=== SOURCE DATA ===
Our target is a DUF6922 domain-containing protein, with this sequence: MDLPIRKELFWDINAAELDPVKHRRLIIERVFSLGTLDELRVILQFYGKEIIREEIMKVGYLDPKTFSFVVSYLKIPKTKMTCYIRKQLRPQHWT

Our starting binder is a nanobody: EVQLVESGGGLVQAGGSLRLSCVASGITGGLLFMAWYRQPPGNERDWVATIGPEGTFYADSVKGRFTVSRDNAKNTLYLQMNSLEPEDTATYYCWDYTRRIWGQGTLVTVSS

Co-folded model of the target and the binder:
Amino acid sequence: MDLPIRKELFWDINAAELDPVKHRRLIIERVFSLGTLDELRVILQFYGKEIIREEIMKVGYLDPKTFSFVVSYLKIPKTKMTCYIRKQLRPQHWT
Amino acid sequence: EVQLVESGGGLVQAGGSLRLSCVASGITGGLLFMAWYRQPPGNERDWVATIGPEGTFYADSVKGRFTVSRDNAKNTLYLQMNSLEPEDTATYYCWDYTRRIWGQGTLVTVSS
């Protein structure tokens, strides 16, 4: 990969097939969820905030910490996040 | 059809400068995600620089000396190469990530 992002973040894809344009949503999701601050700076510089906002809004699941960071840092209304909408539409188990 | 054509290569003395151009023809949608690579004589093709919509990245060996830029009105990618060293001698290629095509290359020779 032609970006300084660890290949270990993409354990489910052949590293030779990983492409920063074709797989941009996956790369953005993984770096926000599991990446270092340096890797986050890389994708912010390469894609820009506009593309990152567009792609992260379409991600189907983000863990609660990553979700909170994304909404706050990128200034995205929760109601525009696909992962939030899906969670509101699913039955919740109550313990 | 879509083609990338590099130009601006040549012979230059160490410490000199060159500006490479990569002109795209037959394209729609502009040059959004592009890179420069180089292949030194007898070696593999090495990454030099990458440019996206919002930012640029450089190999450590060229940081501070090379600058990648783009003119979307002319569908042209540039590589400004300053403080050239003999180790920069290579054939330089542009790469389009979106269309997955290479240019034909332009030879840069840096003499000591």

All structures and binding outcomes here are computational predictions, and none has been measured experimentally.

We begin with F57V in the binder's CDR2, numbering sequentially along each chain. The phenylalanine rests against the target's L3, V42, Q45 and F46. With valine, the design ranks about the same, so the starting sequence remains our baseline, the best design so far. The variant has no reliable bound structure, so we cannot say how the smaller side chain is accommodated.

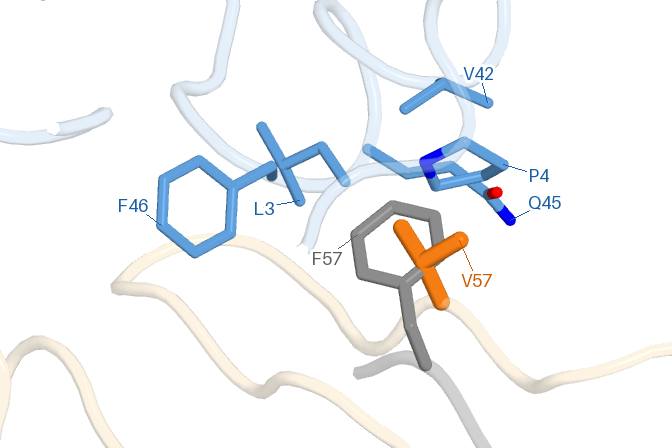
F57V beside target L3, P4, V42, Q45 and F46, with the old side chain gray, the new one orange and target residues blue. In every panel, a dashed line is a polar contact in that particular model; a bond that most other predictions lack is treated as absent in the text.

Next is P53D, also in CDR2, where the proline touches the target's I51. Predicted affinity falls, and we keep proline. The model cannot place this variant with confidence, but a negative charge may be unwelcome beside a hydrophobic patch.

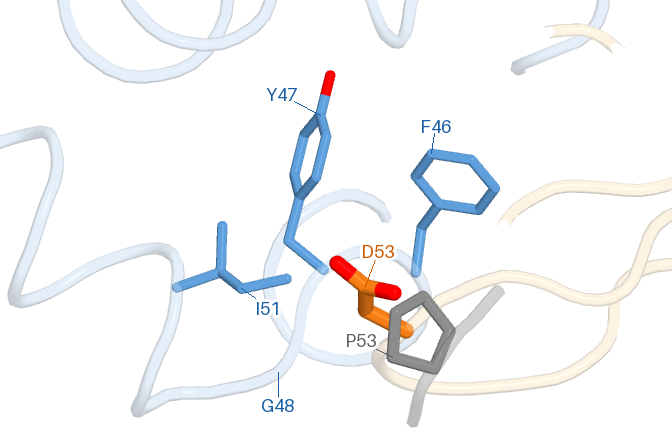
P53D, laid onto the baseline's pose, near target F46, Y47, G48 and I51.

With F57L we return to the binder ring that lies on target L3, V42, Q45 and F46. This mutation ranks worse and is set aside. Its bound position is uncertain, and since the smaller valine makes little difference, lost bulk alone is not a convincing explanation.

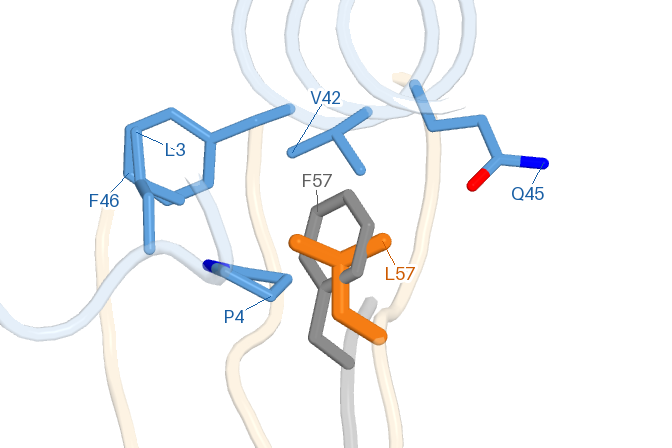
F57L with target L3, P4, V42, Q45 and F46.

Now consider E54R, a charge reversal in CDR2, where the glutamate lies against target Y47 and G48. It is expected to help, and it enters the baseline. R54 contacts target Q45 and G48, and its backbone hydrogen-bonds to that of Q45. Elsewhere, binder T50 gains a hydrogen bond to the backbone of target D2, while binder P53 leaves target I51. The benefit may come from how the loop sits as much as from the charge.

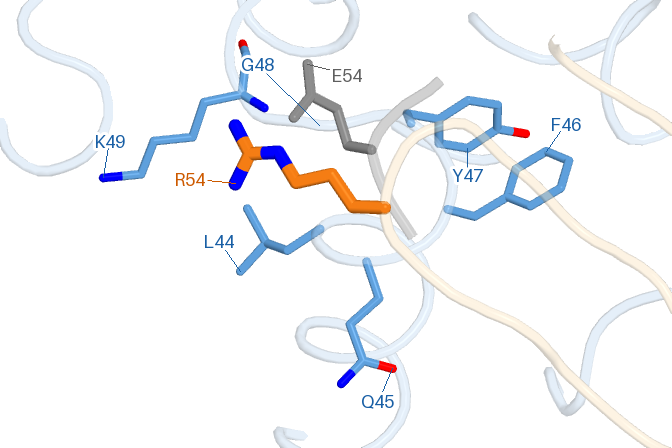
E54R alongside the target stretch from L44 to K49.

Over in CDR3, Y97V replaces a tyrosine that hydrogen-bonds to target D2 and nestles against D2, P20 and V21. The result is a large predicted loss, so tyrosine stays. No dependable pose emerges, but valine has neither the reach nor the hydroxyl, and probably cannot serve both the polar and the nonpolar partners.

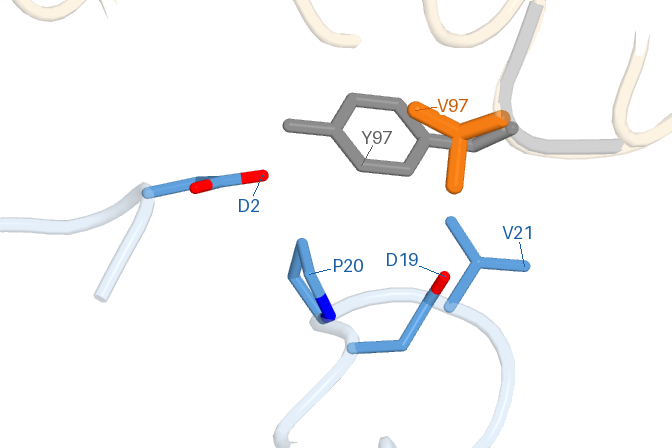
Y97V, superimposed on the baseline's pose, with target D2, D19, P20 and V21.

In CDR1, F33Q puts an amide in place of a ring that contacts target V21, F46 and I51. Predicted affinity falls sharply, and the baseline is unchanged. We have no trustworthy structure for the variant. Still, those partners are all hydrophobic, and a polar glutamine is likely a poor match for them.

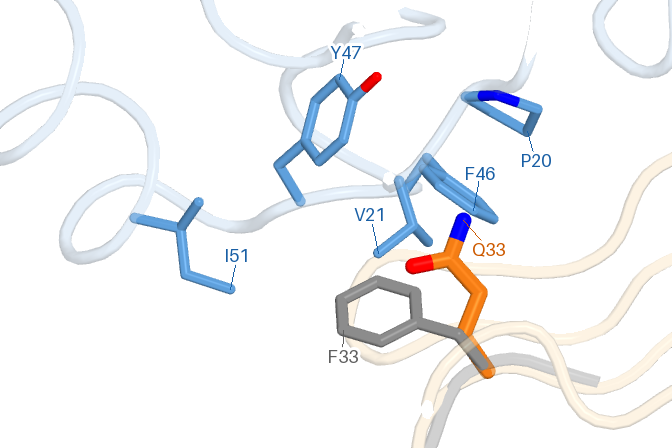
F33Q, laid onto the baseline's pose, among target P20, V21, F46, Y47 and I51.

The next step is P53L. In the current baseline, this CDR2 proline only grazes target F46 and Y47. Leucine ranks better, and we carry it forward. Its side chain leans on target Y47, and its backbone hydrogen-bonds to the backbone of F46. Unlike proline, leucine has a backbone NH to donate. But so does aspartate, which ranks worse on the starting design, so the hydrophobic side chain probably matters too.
===
INSTRUCTIONS TO FOLLOW —
Which lines of the records hold the string "from"? Copy each one.

RESULT FOR THIS EXERCISE —
Now consider E54R, a charge reversal in CDR2, where the glutamate lies against target Y47 and G48. It is expected to help, and it enters the baseline. R54 contacts target Q45 and G48, and its backbone hydrogen-bonds to that of Q45. Elsewhere, binder T50 gains a hydrogen bond to the backbone of target D2, while binder P53 leaves target I51. The benefit may come from how the loop sits as much as from the charge.
E54R alongside the target stretch from L44 to K49.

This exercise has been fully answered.